Constructs an arb enclosing the range $[m-|r|, m+|r|]$, given the pair $(m, r)$.

convert(::Type{Float64}, x::arb)

Return the midpoint of $x$ rounded down to a machine double.

isnonzero(x::arb)

Return true if $x$ is certainly not equal to zero, otherwise return false.

isfinite(x::arb)

Return true if $x$ is finite, i.e. having finite midpoint and radius, otherwise return false.

isexact(x::arb)

Return true if $x$ is exact, i.e. has zero radius, otherwise return false.

isint(x::arb)

Return true if $x$ is an exact integer, otherwise return false.

ispositive(x::arb)

Return true if $x$ is certainly positive, otherwise return false.

isnonnegative(x::arb)

Return true if $x$ is certainly nonnegative, otherwise return false.

isnegative(x::arb)

Return true if $x$ is certainly negative, otherwise return false.

isnonpositive(x::arb)

Return true if $x$ is certainly nonpositive, otherwise return false.

midpoint(x::arb)

Return the midpoint of the ball $x$ as an Arb ball.

radius(x::arb)

Return the radius of the ball $x$ as an Arb ball.

accuracy_bits(x::arb)

Return the relative accuracy of $x$ measured in bits, capped between typemax(Int) and -typemax(Int).

overlaps(x::arb, y::arb)

Returns true if any part of the ball $x$ overlaps any part of the ball $y$, otherwise return false.

contains(x::arb, y::arb)

Returns true if the ball $x$ contains the ball $y$, otherwise return false.

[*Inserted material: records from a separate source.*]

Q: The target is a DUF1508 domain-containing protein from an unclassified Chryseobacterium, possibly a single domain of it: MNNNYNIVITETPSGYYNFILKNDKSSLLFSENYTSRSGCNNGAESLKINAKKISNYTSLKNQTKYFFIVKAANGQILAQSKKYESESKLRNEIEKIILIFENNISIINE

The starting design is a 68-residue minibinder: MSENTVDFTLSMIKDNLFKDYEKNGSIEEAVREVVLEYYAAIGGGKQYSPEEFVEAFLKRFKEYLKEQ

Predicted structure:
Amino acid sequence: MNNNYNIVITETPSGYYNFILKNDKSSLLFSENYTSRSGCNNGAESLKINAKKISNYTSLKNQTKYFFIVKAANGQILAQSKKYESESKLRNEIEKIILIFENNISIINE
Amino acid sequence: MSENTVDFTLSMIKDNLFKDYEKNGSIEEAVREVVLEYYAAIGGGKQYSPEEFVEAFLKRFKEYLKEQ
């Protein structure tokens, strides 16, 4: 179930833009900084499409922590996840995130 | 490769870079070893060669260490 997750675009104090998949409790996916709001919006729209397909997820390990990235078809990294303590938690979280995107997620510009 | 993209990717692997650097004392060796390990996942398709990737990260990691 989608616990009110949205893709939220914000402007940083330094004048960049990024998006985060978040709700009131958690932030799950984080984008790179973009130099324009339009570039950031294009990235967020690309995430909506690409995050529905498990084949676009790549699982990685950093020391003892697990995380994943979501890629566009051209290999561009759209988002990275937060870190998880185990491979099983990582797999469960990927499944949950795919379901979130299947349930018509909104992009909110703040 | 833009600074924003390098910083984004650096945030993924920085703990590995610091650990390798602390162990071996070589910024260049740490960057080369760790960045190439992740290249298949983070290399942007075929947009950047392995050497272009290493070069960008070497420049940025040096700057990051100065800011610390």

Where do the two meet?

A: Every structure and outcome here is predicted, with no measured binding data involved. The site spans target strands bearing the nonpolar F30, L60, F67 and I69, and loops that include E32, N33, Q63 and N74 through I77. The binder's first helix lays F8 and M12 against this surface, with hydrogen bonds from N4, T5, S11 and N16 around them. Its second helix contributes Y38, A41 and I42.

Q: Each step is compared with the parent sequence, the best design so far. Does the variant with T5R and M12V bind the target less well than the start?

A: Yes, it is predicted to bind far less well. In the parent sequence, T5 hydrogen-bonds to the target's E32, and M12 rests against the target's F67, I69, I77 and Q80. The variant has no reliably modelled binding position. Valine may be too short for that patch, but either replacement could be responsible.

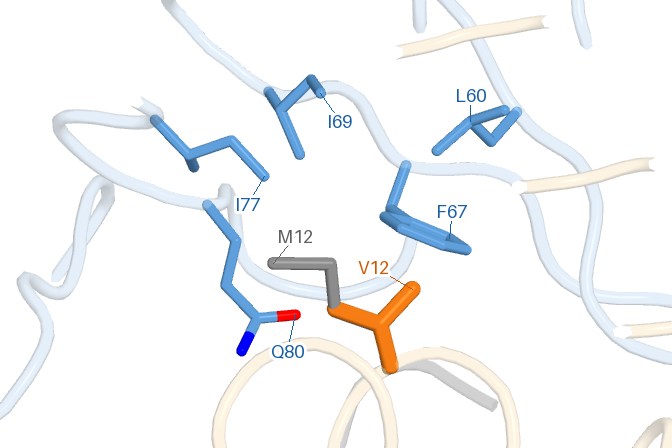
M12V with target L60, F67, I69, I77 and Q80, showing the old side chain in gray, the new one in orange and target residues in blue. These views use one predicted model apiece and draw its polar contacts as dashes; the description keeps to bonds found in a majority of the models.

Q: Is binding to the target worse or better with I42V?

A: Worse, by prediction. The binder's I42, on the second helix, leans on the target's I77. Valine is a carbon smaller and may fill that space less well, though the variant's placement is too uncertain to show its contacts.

contains(x::arb, y::Integer)

Returns true if the ball $x$ contains the given integer value, otherwise return false.

contains(x::arb, y::fmpz)

Returns true if the ball $x$ contains the given integer value, otherwise return false.

contains(x::arb, y::fmpq)

Returns true if the ball $x$ contains the given rational value, otherwise return false.

contains(x::arb, y::Rational{T}) where {T <: Integer}

Returns true if the ball $x$ contains the given rational value, otherwise return false.

contains(x::arb, y::BigFloat)

Returns true if the ball $x$ contains the given floating point value, otherwise return false.

contains_zero(x::arb)

Returns true if the ball $x$ contains zero, otherwise return false.

contains_negative(x::arb)

Returns true if the ball $x$ contains any negative value, otherwise return false.

contains_positive(x::arb)

Returns true if the ball $x$ contains any positive value, otherwise return false.

contains_nonnegative(x::arb)

Returns true if the ball $x$ contains any nonnegative value, otherwise return false.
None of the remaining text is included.